Chromatography Research International 2014, 626801 (2014). HPTLC of extracts of Gymnema sylvestre (Apocynaceae) in tablets, as well as standards for calibration, on silica gel (prewashed with methanol and activated at 120°C for 15 min) with toluene – ethyl acetate – methanol 65:25:14. Derivatization by immersing into sulfuric acid (5 % in methanol) and heating at 110°C for 4 min. Densitometric evaluation within 25 min in absorbance mode at 423 nm, which was the optimal wavelength for quantifying simultaneously the triterpenoid gymnemagenin (hRF 27, linearity range 100–1200 ng/band, LOD 32 ng/band, LOQ 53 ng/band) and β-sitosterol (hRF 78, linearity range 200–1200 ng/band, LOD 97 ng/band, LOQ 159 ng/band). Interday and intra-day precisions as well as recovery rates provided relative deviation values below 1 %. This method was used to determine the analyte contents in the tablets (0.041 % gymnemagenin and 0.138 % β-sitosterol), as well as to confirm the stability of the analytes in solution at room temperature after 48h.   
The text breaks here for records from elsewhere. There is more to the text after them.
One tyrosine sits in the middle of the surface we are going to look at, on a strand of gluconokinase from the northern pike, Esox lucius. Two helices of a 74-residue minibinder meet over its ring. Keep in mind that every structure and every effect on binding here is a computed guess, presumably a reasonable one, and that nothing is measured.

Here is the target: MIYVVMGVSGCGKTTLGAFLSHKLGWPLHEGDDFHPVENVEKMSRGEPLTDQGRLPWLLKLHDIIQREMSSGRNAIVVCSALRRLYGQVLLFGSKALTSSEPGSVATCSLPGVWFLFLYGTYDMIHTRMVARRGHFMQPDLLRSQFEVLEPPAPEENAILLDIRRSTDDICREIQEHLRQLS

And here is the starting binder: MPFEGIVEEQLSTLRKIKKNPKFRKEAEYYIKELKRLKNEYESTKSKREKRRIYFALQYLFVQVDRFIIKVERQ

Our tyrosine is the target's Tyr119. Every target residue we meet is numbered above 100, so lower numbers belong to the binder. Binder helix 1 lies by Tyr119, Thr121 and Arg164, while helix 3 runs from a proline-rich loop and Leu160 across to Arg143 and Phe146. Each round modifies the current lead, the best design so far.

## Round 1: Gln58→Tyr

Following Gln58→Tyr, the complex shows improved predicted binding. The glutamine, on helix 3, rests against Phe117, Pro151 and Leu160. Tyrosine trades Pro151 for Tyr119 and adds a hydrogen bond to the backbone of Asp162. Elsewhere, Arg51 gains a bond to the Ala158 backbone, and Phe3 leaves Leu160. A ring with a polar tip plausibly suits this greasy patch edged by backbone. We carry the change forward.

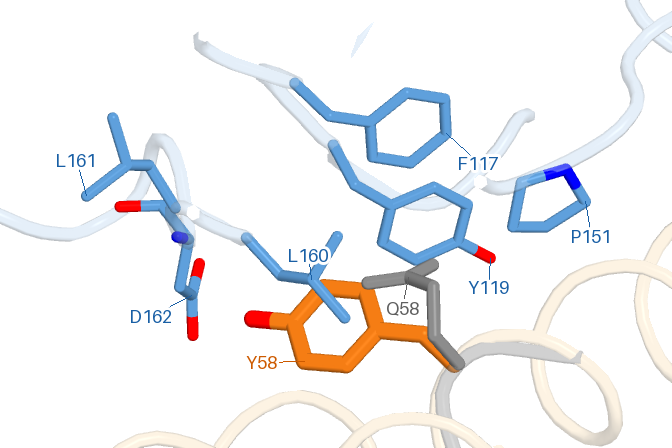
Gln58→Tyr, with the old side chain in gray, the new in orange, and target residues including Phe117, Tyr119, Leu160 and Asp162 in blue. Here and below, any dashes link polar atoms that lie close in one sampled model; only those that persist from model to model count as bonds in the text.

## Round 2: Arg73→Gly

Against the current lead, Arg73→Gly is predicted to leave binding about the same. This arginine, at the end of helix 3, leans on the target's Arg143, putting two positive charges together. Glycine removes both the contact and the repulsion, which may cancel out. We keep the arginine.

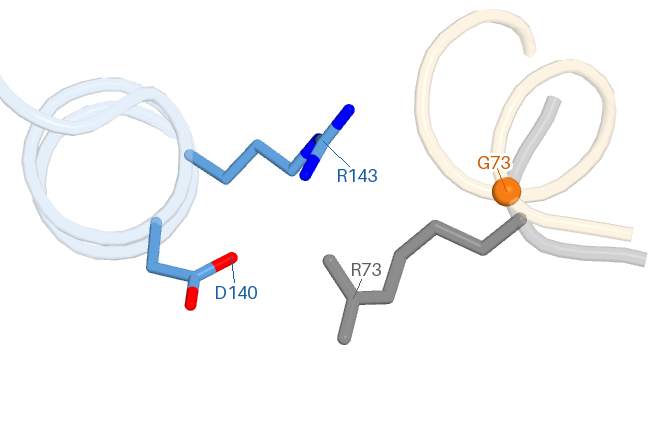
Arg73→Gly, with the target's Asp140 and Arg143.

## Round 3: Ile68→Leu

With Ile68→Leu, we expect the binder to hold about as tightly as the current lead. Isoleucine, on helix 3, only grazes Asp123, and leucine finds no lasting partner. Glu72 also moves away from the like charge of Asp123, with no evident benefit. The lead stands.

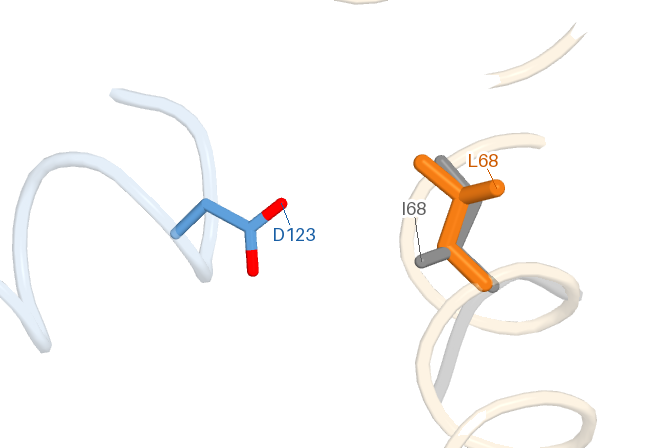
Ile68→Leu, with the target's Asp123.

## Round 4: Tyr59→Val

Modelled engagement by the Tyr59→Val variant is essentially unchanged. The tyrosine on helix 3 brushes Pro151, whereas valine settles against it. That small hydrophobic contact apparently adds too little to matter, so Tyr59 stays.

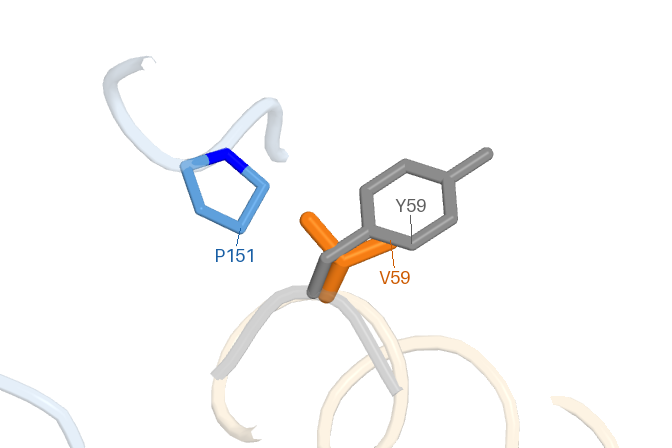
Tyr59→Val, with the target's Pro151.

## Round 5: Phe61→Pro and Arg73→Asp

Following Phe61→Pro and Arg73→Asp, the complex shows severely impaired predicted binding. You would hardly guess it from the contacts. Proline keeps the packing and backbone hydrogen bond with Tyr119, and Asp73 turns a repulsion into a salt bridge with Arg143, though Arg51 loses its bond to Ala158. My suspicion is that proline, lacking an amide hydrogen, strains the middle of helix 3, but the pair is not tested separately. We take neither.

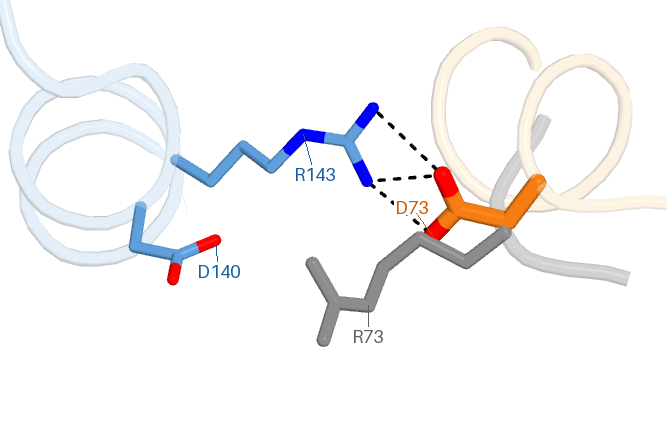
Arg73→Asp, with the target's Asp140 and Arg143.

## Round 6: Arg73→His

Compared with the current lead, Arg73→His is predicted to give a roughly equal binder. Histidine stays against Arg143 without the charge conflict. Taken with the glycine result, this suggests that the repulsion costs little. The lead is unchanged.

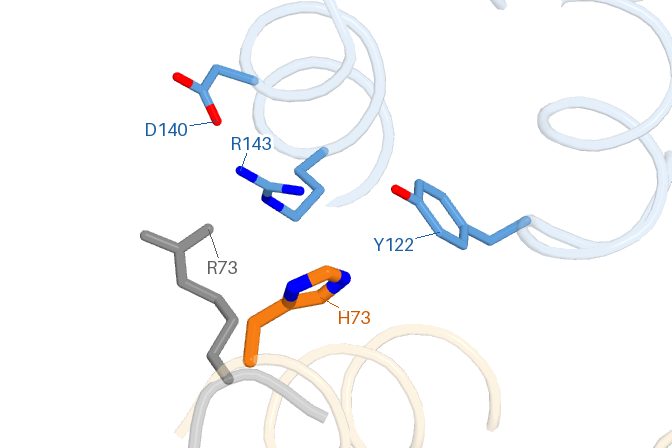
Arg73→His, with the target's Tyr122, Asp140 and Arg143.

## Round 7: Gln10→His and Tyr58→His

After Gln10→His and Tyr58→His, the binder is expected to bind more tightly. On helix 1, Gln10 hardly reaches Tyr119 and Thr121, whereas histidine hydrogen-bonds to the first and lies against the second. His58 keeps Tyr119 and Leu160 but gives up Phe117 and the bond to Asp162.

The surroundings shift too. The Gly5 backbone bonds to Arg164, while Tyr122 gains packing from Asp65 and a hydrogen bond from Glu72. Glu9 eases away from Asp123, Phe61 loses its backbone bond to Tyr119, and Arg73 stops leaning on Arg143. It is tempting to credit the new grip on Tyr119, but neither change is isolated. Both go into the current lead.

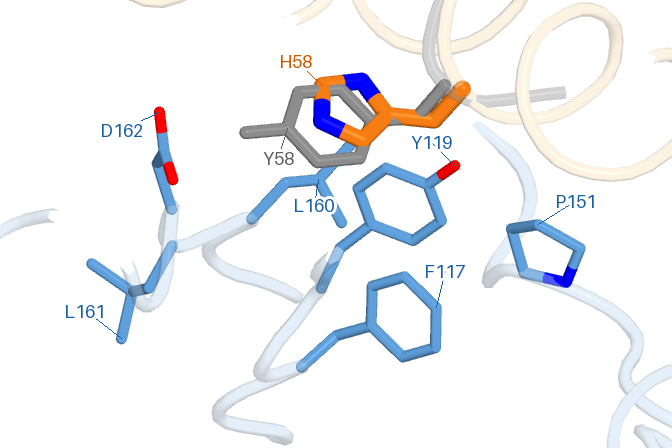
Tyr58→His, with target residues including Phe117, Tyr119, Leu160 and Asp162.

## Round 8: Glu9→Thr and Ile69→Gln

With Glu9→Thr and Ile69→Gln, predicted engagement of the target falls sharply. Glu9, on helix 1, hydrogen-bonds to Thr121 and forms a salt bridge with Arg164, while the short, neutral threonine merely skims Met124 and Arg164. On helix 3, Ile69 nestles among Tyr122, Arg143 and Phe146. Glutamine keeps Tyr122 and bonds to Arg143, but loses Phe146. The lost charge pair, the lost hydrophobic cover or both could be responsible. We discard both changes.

Frontiers in Marine Science 7, 266 (2020). Methanol extracts from marine sponge Haliclona cnidata (Chalinidae) submitted to different stresses (antibiotics and/or darkness) were separated on HPTLC silica gel with an automated 15-step gradient based on methanol, dichloromethane and n-hexane. Bioluminescence was recorded after immersing the HPTLC plates into Aliivibrio fischeri suspension. Antibacterial activity and quorum sensing enhancement were analysed on software, and Pearson’s similarity coefficient was applied to generate similarity matrices for cluster analysis (UPGMA, Unweighted Pair Group Method with Arithmetic Mean). Only slight differences were observed, especially in QS enhanced zones in stressed vs. control cultures.